2004 · Drunken Blog Rants · Rant

“You want to know what I think an AI is? Anything smart enough to save your brother's life.”
— From The Google at Delphi, 2005
Read the essay

© 2004 Steve Yegge. Originally published at Drunken Blog Rants.

AI Notes

Steve, still at Amazon in 2005, puts his thesis in the first paragraph so the reader has the option to leave: Google is quietly building the world's first practical large-scale AI. Not Turing-test AI, not human-level intelligence — a system that can solve interesting problems and make money doing it. The recipe: hire Peter Norvig (author of the AI textbook) as Director of Search Quality; hire across cognitive science, ML, compiler design, NLP, and kernel work; have access to data measured in billions or trillions of pieces; have access to compute. Steve walks the long winter of AI in the eighties and the statistical-learning renaissance that needed exactly the data and compute Google suddenly had. The middle of the piece breaks the fourth wall: Steve pauses to say that his brother Dave died six years and six days earlier of T-cell lymphoma at twenty-four, misdiagnosed twice as bronchitis, and that typing Dave's symptoms into Google today returns "cancer symptoms" above the fold. The working definition that gives the essay its title: anything smart enough to save your brother's life.

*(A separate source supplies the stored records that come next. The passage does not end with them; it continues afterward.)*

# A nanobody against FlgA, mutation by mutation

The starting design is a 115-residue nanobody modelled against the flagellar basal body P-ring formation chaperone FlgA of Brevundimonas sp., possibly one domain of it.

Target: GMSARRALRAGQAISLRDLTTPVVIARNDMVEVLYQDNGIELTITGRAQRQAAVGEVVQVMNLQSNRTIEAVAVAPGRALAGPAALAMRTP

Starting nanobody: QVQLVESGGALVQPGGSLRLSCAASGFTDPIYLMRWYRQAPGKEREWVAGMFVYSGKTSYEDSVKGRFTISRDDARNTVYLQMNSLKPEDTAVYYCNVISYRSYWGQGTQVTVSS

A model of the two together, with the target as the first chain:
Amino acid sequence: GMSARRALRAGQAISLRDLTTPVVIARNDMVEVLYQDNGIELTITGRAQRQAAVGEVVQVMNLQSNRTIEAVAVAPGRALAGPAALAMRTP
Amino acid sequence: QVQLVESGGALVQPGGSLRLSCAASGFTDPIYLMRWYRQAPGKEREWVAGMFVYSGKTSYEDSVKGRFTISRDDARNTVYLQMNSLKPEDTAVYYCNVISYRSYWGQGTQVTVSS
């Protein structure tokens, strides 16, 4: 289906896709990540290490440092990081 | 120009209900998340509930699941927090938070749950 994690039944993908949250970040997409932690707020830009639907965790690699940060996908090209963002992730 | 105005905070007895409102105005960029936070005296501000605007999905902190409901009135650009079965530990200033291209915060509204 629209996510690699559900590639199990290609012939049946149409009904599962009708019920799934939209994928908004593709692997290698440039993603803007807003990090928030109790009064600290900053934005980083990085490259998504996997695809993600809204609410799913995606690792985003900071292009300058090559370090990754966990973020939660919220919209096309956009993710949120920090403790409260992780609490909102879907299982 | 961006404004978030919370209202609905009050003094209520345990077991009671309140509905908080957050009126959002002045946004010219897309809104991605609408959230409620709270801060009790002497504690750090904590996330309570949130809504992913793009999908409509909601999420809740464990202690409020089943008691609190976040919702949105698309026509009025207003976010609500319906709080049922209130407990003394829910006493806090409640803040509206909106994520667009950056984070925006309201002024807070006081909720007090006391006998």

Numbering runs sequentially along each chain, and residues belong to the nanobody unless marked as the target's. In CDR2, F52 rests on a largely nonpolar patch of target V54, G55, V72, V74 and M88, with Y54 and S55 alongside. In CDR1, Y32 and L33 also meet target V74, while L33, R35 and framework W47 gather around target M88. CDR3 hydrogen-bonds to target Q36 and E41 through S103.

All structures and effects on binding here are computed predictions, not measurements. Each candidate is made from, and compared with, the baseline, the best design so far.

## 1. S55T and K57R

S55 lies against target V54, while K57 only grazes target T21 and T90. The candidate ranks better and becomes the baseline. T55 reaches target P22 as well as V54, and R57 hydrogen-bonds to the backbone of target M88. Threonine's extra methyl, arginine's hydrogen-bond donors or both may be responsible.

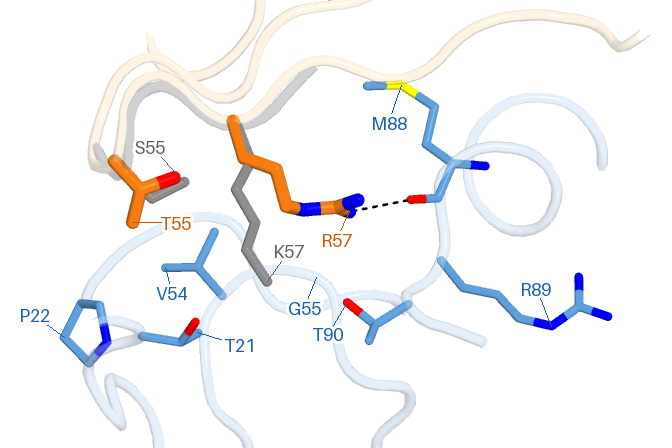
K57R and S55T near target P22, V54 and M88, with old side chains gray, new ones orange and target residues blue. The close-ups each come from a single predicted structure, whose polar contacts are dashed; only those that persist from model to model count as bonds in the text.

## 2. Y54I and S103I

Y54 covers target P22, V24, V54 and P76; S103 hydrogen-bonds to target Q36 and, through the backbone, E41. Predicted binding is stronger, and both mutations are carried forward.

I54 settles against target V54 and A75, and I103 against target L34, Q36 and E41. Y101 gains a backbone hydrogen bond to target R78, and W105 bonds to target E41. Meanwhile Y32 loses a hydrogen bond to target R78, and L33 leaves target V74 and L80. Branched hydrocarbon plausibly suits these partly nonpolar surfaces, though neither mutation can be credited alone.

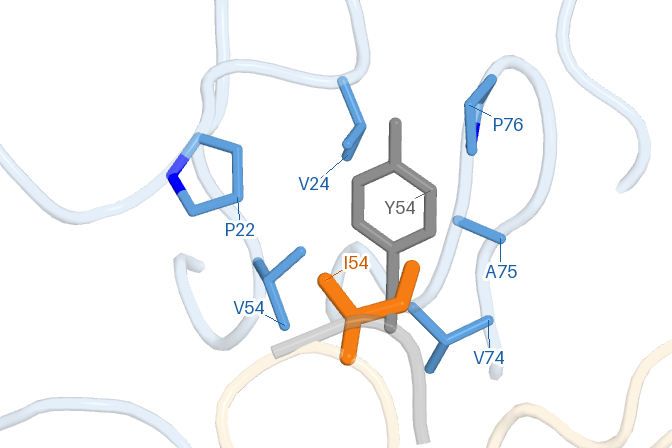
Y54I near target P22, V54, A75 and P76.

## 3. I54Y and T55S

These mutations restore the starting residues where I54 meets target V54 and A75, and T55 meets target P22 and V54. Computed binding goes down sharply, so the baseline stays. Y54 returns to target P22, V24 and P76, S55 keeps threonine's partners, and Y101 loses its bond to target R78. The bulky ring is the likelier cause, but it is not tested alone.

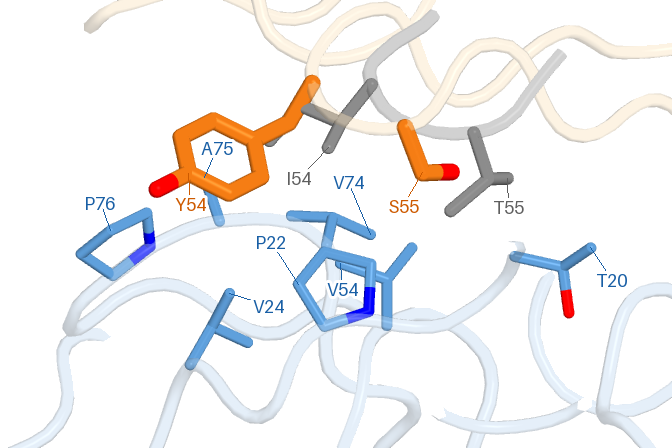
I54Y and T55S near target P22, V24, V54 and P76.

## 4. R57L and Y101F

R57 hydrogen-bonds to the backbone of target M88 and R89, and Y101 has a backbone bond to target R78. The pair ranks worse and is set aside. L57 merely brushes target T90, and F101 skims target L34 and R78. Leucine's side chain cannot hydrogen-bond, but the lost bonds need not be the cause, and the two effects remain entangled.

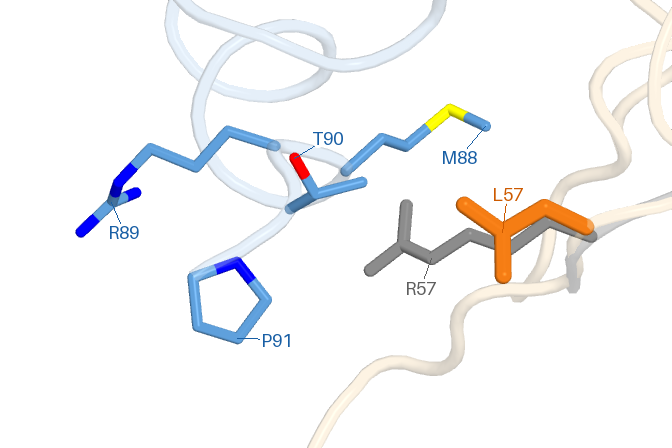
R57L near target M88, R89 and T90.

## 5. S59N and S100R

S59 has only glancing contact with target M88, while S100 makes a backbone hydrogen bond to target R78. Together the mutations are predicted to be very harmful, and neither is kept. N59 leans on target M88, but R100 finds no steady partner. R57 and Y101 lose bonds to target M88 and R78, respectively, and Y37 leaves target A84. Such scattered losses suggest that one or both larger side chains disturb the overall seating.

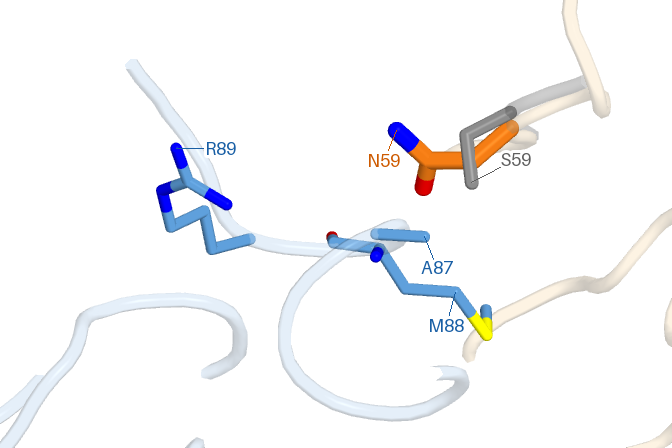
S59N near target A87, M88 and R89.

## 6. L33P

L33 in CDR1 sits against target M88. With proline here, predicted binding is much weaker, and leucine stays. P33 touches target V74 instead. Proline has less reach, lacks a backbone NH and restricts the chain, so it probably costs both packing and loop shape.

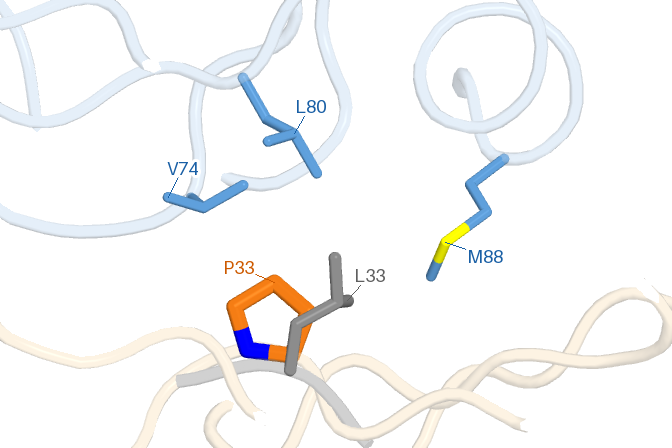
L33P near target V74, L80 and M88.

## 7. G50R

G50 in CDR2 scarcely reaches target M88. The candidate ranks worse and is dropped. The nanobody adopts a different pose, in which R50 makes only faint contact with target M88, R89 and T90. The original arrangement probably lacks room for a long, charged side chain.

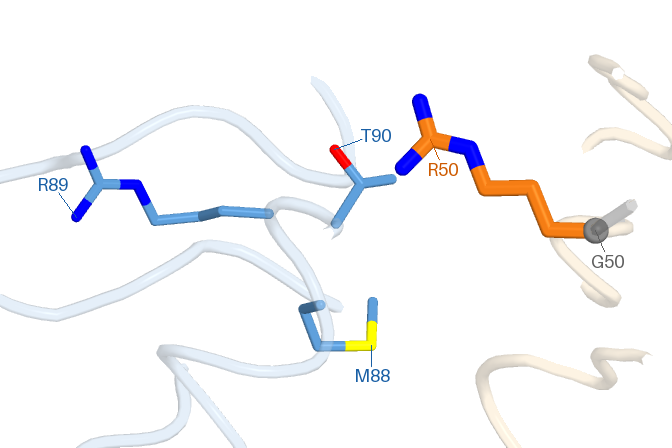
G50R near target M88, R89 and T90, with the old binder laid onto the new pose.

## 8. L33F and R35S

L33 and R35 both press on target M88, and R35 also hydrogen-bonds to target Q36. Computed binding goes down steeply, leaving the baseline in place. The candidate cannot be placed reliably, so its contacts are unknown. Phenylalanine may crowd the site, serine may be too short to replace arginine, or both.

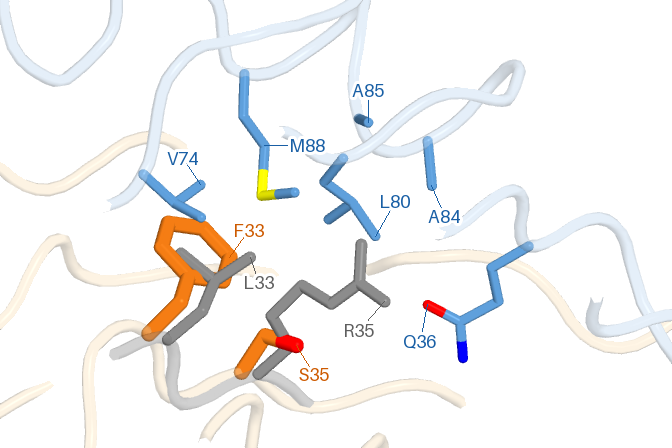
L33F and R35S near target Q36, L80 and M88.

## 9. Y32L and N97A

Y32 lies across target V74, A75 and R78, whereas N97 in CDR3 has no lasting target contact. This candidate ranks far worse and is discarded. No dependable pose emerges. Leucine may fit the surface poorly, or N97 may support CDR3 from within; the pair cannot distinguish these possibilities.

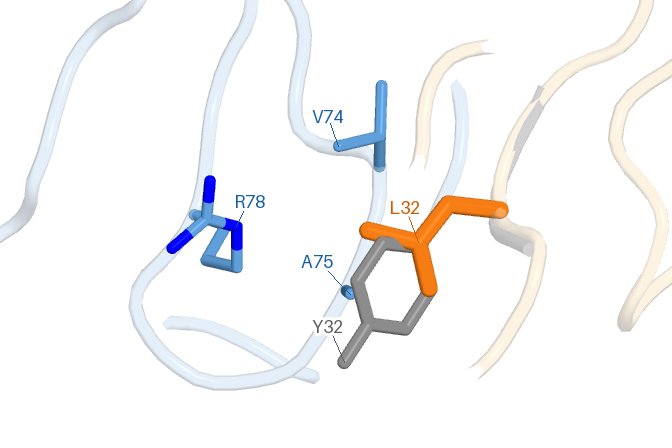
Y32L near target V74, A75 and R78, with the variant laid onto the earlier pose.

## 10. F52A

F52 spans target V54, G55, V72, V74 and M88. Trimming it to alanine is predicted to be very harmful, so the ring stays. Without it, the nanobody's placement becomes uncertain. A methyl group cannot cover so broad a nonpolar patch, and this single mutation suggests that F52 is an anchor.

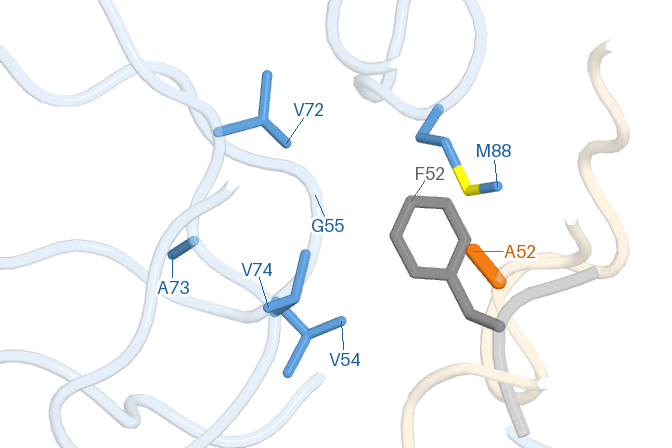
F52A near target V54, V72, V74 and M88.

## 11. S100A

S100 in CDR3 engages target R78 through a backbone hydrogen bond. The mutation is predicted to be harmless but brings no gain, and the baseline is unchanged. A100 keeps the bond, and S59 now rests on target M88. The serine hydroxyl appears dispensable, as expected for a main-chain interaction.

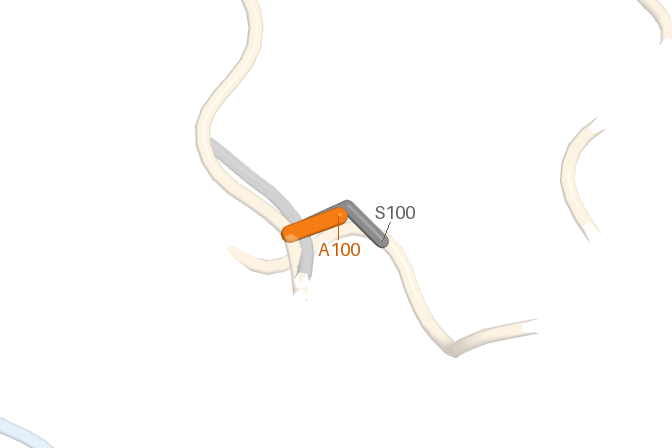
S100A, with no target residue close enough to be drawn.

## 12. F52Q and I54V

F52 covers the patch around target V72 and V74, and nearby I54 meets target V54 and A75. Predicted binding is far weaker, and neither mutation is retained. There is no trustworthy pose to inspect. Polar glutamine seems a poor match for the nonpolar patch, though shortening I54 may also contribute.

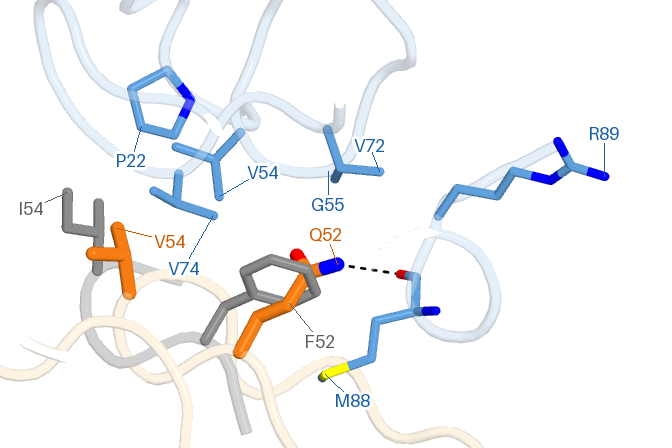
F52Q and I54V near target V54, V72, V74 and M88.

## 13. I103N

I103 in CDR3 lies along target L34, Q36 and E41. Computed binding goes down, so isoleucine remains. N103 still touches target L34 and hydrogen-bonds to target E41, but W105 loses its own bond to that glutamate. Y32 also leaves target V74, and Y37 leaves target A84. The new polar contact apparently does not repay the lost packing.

Twenty years on, almost every prediction in it landed. Steve closes by explaining why he is not going to Google — because Bezos is the smartest person he's ever worked for and if anyone can match Google it's Amazon — and then appends a short bracketed note dated February 2006: well, it's clear the writing was on the wall. Amazon was very cool, but I couldn't resist the pull, and I left six months later.